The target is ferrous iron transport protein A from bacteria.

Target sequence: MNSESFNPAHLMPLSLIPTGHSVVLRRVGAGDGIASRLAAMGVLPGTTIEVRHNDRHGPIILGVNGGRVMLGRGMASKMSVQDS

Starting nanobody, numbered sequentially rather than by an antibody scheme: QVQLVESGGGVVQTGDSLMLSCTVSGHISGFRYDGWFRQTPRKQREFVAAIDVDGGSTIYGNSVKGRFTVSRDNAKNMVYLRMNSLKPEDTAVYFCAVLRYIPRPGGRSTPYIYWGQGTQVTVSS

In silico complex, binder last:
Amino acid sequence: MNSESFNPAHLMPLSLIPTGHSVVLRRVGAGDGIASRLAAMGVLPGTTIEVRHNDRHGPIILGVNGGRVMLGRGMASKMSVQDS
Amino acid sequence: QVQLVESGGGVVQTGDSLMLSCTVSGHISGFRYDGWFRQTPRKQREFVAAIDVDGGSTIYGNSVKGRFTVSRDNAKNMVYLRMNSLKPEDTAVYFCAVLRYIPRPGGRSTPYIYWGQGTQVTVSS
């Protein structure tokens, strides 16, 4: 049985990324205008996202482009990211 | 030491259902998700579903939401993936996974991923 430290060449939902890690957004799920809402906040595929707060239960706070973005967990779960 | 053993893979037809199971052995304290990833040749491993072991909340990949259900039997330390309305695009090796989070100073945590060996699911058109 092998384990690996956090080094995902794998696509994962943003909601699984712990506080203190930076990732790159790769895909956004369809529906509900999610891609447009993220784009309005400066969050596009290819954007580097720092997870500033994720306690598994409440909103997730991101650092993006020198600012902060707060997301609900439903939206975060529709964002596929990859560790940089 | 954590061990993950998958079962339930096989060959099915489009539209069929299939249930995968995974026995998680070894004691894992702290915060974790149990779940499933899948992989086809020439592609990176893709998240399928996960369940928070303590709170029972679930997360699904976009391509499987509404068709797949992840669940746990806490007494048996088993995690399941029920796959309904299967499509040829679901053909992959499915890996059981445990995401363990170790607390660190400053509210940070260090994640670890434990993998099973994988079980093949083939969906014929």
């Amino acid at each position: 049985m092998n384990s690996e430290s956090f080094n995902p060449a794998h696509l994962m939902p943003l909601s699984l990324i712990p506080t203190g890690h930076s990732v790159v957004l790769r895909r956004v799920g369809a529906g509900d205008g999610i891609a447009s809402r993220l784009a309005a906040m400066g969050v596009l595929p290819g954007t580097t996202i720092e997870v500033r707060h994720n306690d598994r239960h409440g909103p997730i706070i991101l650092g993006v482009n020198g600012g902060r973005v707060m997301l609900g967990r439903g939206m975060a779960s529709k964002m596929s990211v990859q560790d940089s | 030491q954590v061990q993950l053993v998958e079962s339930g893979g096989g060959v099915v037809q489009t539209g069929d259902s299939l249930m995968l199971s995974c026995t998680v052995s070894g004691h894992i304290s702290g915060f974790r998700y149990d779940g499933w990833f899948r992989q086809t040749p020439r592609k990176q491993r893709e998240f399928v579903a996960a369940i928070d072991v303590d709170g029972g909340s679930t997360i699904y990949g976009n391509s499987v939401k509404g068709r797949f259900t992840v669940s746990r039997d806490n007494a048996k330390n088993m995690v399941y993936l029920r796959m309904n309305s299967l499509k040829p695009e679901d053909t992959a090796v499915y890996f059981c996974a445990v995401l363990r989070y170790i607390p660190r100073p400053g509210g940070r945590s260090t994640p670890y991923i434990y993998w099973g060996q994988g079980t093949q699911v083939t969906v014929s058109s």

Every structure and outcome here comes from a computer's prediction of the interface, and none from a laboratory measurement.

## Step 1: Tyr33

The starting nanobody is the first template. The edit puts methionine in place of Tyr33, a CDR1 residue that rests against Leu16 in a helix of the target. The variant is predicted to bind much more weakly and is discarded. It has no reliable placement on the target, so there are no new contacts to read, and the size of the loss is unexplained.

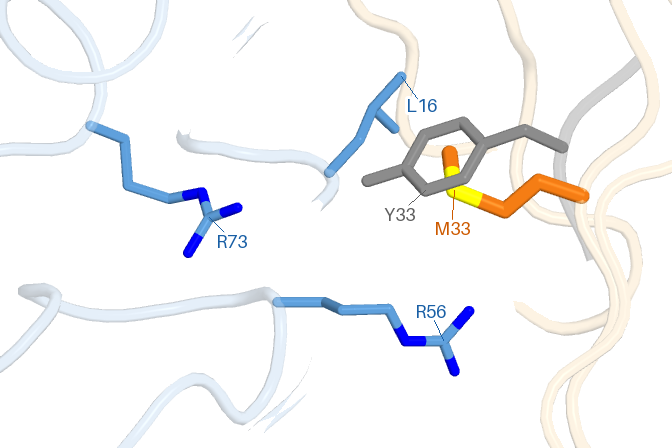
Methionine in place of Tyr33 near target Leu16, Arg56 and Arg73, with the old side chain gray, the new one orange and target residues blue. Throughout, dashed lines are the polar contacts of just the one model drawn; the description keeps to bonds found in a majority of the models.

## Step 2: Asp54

Work to be completed: Find every line above that contains the word "contacts", and return each one.

Answer space:
The starting nanobody is the first template. The edit puts methionine in place of Tyr33, a CDR1 residue that rests against Leu16 in a helix of the target. The variant is predicted to bind much more weakly and is discarded. It has no reliable placement on the target, so there are no new contacts to read, and the size of the loss is unexplained.
Methionine in place of Tyr33 near target Leu16, Arg56 and Arg73, with the old side chain gray, the new one orange and target residues blue. Throughout, dashed lines are the polar contacts of just the one model drawn; the description keeps to bonds found in a majority of the models.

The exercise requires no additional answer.